Thursday, August 20, 2009

you don't say


There’s a fantastic piece in the New Yorker this week, The Deepest Dive by Alec Wilkinson. I was reading it last night and was unable to participate in any social interaction until I finished and learned the result. Here’s a link to it but you need a subscription to read it all and I suspect that if you have a subscription you’ve already read it. For those that don’t, here’s a quick summary: there’s a group of deep divers / free swimmers who set records in various categories. In particular, we're following two women who are trying to set the constant-weight depth diving record (bringing back to the surface all the weight you take down) and be the first to break the mythical 100-metre deep barrier. They use mermaid-like fins to get deep but have no other equipment – it’s pretty stunning. The process and physicality of the dive, the mental aspect, the detachment from the body, and the recovery all make for great reading. The New Yorker will really draw you in every few issues with something you never knew or never even thought about. In fact, I had to re-read (twice) Malcolm Gladwell’s piece in the last issue that dealt with Southern Liberalism and the debunking of Atticus Finch; who’d have thunk?

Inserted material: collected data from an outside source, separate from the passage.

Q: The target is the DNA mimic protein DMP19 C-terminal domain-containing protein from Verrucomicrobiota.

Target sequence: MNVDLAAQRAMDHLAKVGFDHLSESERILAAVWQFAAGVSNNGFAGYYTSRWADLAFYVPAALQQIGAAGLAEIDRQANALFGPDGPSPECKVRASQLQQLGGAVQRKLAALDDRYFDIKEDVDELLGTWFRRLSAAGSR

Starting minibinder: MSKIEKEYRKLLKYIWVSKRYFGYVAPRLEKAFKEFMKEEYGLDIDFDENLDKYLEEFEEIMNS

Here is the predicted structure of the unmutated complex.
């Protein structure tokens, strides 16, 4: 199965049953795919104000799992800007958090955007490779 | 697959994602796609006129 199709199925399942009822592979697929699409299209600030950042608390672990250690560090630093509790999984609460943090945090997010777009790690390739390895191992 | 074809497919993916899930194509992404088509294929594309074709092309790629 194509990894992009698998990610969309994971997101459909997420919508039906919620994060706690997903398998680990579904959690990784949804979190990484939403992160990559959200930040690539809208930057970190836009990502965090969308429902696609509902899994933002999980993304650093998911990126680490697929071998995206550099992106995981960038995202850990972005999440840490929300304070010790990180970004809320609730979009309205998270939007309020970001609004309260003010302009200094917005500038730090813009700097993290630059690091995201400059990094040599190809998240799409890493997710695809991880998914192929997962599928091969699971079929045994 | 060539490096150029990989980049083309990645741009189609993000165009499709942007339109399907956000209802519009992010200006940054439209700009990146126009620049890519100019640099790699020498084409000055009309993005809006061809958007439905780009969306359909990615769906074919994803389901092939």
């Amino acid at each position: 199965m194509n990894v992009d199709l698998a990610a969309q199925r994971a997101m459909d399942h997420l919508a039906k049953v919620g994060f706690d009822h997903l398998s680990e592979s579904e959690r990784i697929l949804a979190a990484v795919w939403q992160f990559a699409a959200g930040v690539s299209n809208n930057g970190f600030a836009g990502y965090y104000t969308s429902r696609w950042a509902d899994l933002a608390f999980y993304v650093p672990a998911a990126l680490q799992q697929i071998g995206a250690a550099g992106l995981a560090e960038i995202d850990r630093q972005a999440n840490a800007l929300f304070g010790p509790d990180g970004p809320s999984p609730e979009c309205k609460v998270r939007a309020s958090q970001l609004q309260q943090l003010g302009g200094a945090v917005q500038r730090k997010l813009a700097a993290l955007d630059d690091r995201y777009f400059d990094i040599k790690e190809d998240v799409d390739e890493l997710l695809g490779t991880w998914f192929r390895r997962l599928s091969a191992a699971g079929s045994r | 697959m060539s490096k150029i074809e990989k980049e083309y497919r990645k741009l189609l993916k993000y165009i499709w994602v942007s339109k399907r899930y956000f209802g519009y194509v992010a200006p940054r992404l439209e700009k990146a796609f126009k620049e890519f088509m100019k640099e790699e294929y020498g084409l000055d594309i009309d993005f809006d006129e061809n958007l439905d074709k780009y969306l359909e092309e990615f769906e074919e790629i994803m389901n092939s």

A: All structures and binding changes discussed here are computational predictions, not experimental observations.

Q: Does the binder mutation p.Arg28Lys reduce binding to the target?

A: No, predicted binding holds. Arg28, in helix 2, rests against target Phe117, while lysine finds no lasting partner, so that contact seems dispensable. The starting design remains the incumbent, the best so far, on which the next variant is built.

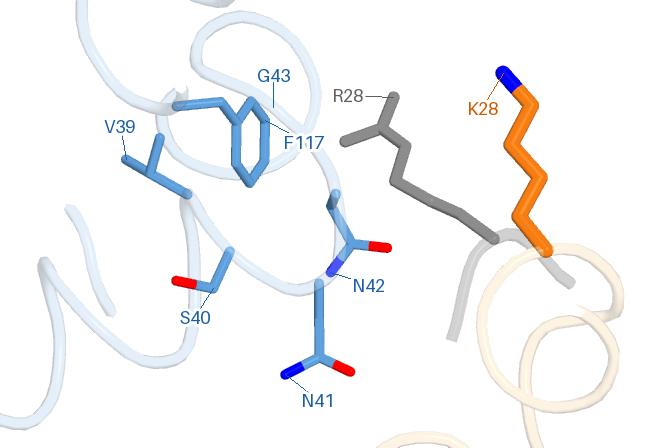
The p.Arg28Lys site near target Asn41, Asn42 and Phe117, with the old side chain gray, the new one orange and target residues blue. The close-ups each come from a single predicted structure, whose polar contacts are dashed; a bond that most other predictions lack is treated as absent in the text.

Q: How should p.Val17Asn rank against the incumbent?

It’s been so humid here over the last few days that we’ve awoken to full damp on the inside of our windows. I consider it to be untenable.

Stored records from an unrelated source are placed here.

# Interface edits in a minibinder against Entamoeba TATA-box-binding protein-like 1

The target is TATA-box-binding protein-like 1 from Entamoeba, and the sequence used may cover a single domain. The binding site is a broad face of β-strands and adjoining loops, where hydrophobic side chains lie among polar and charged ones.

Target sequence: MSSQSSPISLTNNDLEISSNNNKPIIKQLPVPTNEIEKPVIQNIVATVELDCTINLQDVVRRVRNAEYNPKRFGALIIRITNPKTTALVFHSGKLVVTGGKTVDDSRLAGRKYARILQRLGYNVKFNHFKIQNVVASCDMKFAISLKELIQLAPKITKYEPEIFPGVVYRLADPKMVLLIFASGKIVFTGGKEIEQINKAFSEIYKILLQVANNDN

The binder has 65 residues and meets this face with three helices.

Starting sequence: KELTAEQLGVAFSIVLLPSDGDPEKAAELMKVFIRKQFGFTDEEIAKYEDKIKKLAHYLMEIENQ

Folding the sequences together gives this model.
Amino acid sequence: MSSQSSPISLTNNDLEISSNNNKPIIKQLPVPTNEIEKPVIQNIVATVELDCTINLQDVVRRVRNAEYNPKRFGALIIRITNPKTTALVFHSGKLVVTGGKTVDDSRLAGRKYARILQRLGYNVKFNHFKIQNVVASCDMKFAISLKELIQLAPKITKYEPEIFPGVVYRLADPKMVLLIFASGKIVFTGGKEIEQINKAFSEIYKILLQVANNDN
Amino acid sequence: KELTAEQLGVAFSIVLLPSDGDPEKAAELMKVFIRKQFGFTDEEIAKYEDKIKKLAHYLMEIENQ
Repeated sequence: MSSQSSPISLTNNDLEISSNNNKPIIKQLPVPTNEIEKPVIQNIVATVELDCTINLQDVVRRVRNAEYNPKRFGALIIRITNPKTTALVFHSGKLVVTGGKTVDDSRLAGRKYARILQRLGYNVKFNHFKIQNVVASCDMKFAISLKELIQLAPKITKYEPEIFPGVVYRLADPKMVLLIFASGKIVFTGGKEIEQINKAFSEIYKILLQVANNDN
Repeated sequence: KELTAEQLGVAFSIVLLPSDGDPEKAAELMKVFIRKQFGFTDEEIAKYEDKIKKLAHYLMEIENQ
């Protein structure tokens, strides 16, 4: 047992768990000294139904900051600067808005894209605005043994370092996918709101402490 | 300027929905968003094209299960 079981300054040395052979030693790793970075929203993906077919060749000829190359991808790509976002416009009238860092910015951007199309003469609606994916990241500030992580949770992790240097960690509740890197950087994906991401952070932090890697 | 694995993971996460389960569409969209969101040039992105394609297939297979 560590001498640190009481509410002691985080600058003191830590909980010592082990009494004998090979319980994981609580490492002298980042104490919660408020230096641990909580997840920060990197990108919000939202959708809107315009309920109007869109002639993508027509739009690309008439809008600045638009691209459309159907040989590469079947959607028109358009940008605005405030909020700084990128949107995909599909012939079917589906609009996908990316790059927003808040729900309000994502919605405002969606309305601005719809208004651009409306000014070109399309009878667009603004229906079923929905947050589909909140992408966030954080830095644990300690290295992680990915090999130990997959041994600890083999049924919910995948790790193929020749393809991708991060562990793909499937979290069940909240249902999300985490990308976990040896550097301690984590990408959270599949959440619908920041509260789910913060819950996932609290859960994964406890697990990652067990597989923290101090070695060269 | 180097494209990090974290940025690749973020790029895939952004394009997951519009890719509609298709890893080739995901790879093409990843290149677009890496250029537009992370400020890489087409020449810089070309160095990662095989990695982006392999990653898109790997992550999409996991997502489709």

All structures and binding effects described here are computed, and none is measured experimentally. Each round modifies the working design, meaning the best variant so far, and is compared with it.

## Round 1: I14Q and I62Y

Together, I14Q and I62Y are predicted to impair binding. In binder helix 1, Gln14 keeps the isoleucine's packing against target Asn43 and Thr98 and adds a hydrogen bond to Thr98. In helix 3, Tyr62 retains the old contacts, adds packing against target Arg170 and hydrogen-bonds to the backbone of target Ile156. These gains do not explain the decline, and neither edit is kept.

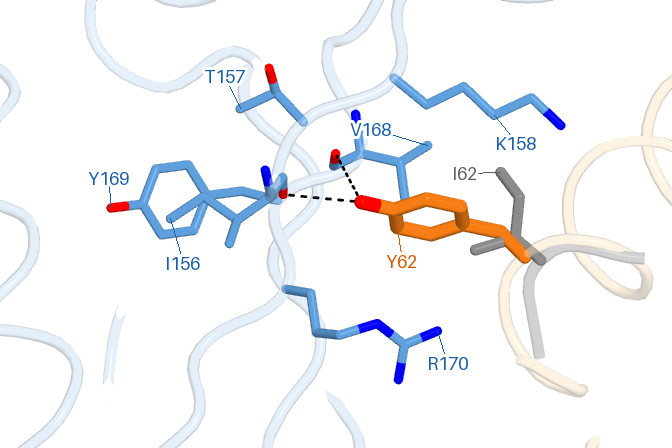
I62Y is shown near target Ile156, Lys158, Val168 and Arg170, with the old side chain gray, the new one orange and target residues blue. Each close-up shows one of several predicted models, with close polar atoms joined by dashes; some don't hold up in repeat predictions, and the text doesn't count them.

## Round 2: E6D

As I was wandering about the Internet yesterday, I don’t remember what started the quest, I found an in-studio performance by the reunited Jayhawks. They were in the Current studio in June and did three songs and answered a few questions. They have a box set coming out that will (I think) include all the studio albums, possibly a DVD, and some b-sides and outtakes. I’d forgotten just how good they sound when playing together (the last time was about 1994) and those first three albums before Mark Olson left the band were just grand. If you want a little primer on alt.country / Americana, you could do worse than just listening to early Jayhawks. (Here’s a link to the audio from the in-studio.) It sounds like they might hit the road after the New Year – we’ll be on the alert in the Metro for the news.

I’m awaiting an update on the first week of school from Laurel. I’ll give her another ring tonight and see how it’s going.

X is going to Nationals game tomorrow night. I was offered a game last night from a visiting friend and turned it down out-of-hand. Just goes to show you how little interest baseball holds for me. I think her seats for the game are going to be cush; in that case, it’s probably worth it.

t

Thursday, May 03, 2007

taking on my life


I can’t help it. The Shouts & Murmurs pages of the New Yorker is standing on the pinnacle of sly humor these days. After last issue’s take on crushes (all of which I’ve experienced), and this issue’s review of another aspect of my life, there is no way to make it any better in the next issue. This particular section of the magazine has always been hit-and-miss with me – I’m often into it for just one paragraph before moving on – but they’ve now laid purchase to at least three solid, future months of my reading time. Genius.